DutchRailnut wrote:That would make zero sense, the old route has no PTC either and has twice amount of traffic .
The Seattle Sub, along Puget Sound, carries a lot more than "twice amount" - I believe it's somewhere in the 30-40 freight train a day range, between BNSF and Union Pacific.
  by wigwagfan
 
jonnhrr wrote:Will a robot be able to recognize a trespasser on the track and tell the difference through pattern recognition from say a bird flying in front of the camera or even a piece of trash? Seems like there are way too many situations that can happen on a railroad to run it without a human present to make judgments. Look how hard it has been to get self driving cars to work reliably.

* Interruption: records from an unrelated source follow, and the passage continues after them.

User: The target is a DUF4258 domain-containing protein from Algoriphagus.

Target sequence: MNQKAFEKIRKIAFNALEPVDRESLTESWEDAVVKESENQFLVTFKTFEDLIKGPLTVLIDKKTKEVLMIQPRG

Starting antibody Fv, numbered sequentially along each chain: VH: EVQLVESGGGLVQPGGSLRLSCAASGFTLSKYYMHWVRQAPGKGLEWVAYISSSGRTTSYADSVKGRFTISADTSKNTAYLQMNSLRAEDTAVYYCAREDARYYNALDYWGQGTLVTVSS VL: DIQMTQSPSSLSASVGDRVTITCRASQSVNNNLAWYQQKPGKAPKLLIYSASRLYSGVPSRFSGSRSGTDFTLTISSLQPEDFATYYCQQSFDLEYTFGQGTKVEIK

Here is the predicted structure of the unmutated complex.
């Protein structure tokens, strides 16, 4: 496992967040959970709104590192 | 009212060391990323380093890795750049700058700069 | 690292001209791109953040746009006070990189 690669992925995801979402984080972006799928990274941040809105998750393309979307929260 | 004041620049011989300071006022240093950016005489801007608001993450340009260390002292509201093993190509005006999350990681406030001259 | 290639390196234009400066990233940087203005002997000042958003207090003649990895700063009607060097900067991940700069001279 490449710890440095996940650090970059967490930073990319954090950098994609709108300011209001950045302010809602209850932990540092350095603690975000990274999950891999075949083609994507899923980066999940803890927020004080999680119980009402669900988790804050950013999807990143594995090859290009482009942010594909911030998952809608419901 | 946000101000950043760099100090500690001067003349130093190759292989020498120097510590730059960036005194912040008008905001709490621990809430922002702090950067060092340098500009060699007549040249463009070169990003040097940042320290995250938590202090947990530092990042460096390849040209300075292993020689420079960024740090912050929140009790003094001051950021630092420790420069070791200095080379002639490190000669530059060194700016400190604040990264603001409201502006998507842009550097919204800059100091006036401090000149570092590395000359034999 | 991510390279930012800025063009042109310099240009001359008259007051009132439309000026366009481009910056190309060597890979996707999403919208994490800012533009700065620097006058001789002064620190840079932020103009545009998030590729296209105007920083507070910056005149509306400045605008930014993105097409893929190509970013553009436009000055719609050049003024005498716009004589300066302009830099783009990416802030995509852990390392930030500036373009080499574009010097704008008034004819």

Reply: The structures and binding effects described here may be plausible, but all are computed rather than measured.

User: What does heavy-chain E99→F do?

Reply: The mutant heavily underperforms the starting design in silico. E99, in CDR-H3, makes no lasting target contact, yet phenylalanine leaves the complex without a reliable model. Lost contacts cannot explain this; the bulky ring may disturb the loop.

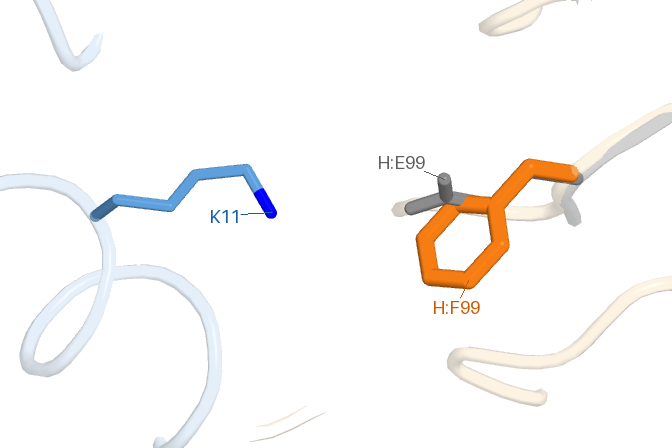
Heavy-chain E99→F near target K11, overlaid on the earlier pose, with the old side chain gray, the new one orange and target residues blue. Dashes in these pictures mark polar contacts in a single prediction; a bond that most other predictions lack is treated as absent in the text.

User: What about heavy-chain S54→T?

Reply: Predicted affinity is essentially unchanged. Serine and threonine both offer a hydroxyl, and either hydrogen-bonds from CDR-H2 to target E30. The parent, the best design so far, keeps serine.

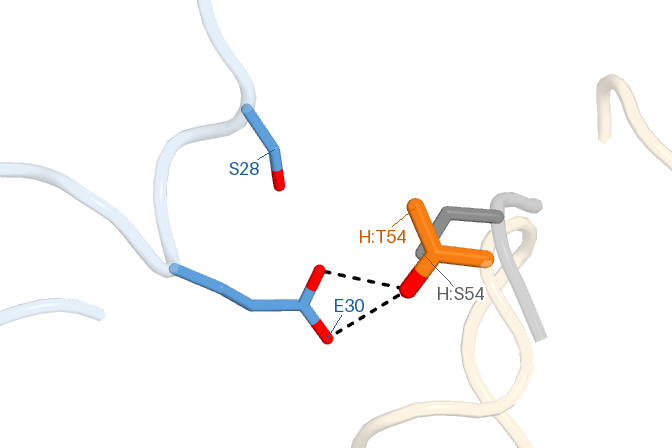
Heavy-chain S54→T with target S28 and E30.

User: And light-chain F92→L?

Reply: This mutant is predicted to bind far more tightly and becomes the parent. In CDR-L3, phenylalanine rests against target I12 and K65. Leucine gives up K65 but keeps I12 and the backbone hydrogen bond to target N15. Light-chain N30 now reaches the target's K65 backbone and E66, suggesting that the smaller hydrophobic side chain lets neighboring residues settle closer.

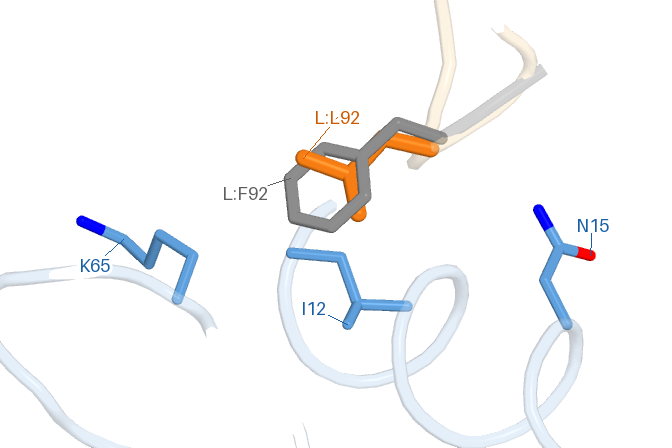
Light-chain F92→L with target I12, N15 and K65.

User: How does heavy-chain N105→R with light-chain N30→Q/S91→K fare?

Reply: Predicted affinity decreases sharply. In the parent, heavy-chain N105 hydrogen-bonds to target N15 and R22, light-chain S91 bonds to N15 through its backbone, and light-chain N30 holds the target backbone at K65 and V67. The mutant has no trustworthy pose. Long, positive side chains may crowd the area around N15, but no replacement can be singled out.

My car (a 2016 Mazda CX-5) will alert me if a person or other moving object is approaching the rear of my vehicle in a 180 degree arc. (It won't auto-brake in reverse, however.)

It is also equipped with two forms of automatic braking; at or under 9 MPH if I approach a fixed object and I am moving forward, it will bring the car to a stop. Before I purchased the vehicle, the dealer actually had me test it by setting up a large cardboard box in the lot, and told me to drive into it. The car stopped inches away from the box. At higher speeds it will slow down the car (not bring it to a stop) but with the intent of lessening possible injury.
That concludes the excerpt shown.